January 4, 2010
Workout Of the Day:
Strength: Deadlift 5-5-5
WOD: 10 pullups
10 air squats
10 abmat situps
x7 rounds for time
Many of you may ask “why cartwheels, pray tell?” Well, here is this excerpt from the Crossfit Journal(Issue 40, December 2005) to prove that this is not just some cruel joke by your sadistic coaches.”The cartwheel is a foundational movement critical for gymnastics development. For non-gymnasts as well, practicing cartwheels develops kinesthetic awareness and flexibility, as well as strength and stability in hand support. Learning a cartwheel can be difficult for some, but the progressions below can be used by anyone, including the young and the not so young, to work toward a cartwheel.” That being said, we are constantly trying to find new and fun ways to touch on the ten modalities of fitness. The cartwheel addresses balance, coordination,strength and flexibility. Some of us will remember doing cartwheels until dizzy as kids. Others never did cartwheels because they were told they were “too girly” (a quote by one of our male athletes). None the less, we are always attempting to strengthen our weaknesses and I believe that everyone can benefit from working on our cartwheels.

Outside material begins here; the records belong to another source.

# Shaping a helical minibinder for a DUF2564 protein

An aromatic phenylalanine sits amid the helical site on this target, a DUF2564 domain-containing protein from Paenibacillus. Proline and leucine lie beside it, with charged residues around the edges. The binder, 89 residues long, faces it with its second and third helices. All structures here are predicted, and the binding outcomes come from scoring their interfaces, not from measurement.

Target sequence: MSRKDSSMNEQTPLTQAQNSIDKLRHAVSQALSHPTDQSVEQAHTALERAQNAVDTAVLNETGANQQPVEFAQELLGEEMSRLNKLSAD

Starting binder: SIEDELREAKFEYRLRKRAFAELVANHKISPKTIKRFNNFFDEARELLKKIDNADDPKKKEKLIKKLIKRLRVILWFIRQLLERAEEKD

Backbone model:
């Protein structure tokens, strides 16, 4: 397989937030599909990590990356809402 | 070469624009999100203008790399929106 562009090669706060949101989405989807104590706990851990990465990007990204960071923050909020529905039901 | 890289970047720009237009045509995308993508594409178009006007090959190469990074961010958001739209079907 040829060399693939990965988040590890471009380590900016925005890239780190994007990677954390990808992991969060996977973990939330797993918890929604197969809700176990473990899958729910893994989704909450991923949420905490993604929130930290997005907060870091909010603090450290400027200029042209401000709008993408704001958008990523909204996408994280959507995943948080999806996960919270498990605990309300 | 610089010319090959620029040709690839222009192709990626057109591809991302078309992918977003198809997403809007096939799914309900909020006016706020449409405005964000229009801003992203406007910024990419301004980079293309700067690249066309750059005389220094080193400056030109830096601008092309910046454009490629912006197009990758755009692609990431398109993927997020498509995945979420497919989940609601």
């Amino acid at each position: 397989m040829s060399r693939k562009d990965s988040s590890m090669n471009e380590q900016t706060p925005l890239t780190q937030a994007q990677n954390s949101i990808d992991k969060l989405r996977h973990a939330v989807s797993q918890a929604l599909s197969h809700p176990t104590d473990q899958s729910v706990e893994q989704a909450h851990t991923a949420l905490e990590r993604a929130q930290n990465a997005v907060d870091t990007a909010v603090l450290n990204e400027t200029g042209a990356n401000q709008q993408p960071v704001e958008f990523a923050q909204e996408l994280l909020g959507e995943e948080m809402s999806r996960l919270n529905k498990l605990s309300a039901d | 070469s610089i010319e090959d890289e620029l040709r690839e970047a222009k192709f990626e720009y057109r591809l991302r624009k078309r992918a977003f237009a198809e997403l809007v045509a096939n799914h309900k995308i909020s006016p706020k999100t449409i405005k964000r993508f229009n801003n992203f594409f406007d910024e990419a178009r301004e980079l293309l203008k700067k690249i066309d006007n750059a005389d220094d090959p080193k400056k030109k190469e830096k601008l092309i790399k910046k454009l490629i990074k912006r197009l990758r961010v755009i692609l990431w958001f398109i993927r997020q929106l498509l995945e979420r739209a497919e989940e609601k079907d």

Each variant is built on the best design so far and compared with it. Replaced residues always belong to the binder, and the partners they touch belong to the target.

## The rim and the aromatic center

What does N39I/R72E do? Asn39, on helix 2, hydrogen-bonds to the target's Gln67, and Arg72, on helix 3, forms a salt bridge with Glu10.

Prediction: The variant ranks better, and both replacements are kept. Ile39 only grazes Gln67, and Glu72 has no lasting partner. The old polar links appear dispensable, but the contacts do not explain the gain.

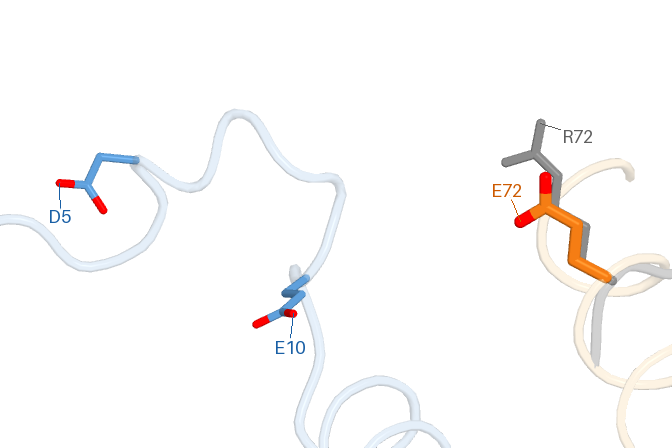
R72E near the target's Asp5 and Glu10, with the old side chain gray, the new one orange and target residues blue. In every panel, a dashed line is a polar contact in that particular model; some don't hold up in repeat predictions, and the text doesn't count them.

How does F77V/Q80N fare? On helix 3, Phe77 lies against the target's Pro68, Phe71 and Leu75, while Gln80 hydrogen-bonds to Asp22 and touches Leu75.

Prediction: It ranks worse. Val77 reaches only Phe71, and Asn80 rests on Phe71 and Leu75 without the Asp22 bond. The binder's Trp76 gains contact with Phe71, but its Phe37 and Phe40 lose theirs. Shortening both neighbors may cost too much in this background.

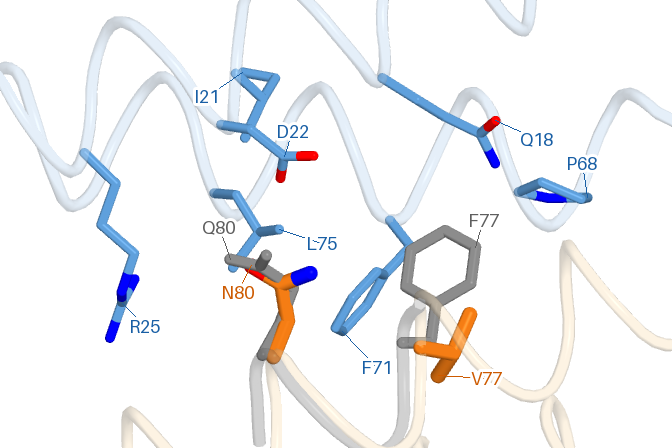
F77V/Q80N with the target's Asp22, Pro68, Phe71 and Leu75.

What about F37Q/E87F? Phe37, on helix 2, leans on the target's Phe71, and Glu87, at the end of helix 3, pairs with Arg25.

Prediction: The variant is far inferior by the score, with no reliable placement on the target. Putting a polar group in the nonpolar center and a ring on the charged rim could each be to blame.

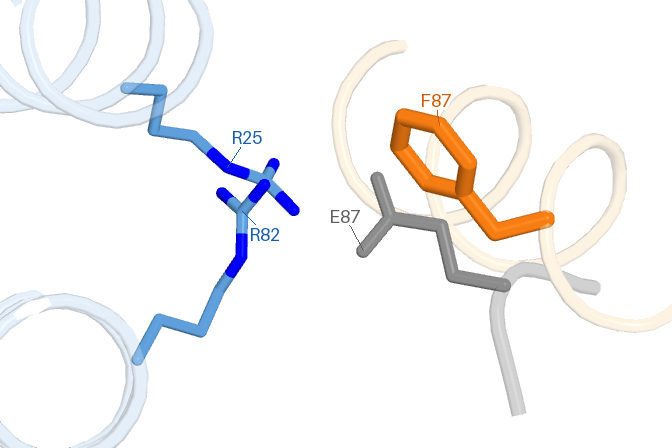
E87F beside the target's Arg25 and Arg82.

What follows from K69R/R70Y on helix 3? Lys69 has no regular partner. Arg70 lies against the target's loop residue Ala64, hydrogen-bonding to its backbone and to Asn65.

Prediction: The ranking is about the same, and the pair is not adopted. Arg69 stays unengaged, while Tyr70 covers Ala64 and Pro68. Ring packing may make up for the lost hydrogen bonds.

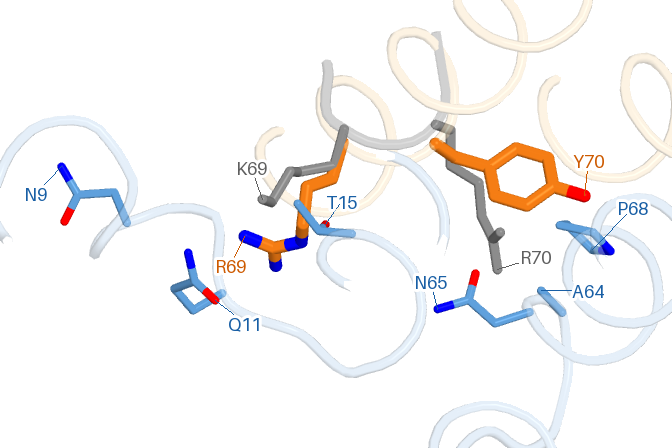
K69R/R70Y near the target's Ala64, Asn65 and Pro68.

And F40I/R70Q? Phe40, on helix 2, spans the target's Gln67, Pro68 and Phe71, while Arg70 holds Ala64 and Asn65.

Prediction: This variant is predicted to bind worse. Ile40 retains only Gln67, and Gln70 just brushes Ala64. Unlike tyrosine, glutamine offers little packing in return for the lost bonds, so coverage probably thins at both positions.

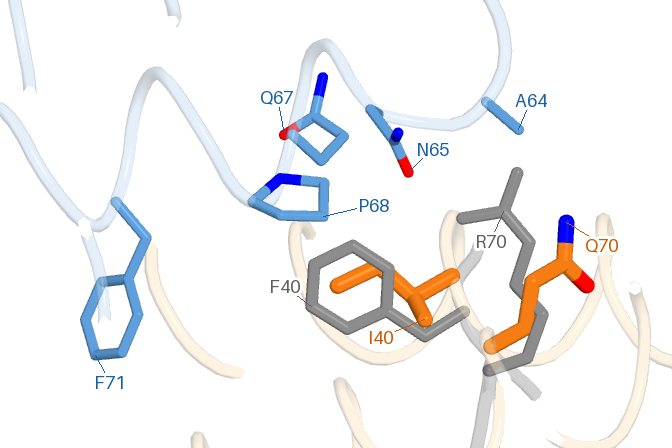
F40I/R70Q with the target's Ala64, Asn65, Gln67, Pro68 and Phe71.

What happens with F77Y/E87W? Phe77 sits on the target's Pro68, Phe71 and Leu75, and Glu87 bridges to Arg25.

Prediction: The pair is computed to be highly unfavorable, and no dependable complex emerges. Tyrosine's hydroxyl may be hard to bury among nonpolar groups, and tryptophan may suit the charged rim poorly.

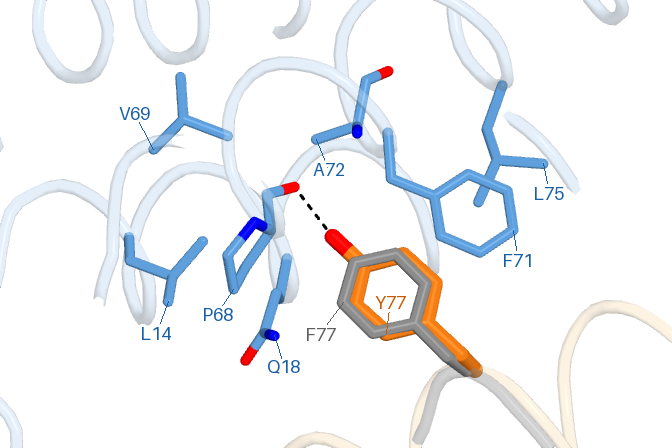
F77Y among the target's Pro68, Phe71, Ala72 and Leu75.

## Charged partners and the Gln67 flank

Today we worked on the “side cartwheel.” The journal breaks it down for us in language as follows, “Side Cartwheel–
Start this drill by standing in a straddle with your hips and shoulders in line with your intended travel direction. Lift both arms above your head. Turn your hands inward so that if you were to bring them together your thumbs and index fingers would form a diamond. Your feet should be turned out slightly. Execute a cartwheel by first bending your lead leg. Then, while reaching for the floor, kick your trailing leg as your lead leg leaves the ground. Do not swing, circle or otherwise flail your trailing arm; simply reach into the cartwheel. All of the power of the initiation comes from your legs. As the cartwheel completes, do not lift your hands off the floor; instead, push the floor away from your hands.
This is an important distinction for the development of a powerful and functional cartwheel.
Once your side cartwheel is consistent you can perform a series of side cartwheels across the floor. Bend your knees and pass through a wide stance partial squat in between each cartwheel to maximize turnover and speed. As you develop competence, you will be able to accelerate across the floor.
Today’s workout was well rounded between gymnastics and strength. The strength was a deadlift. Our athletes looked strong and were vigilant about their form. It is great to witness the progress of our athletes, when they balance form and brute strength.
Darlene had great form and broke her PR today! GO DARLENE!!!!!!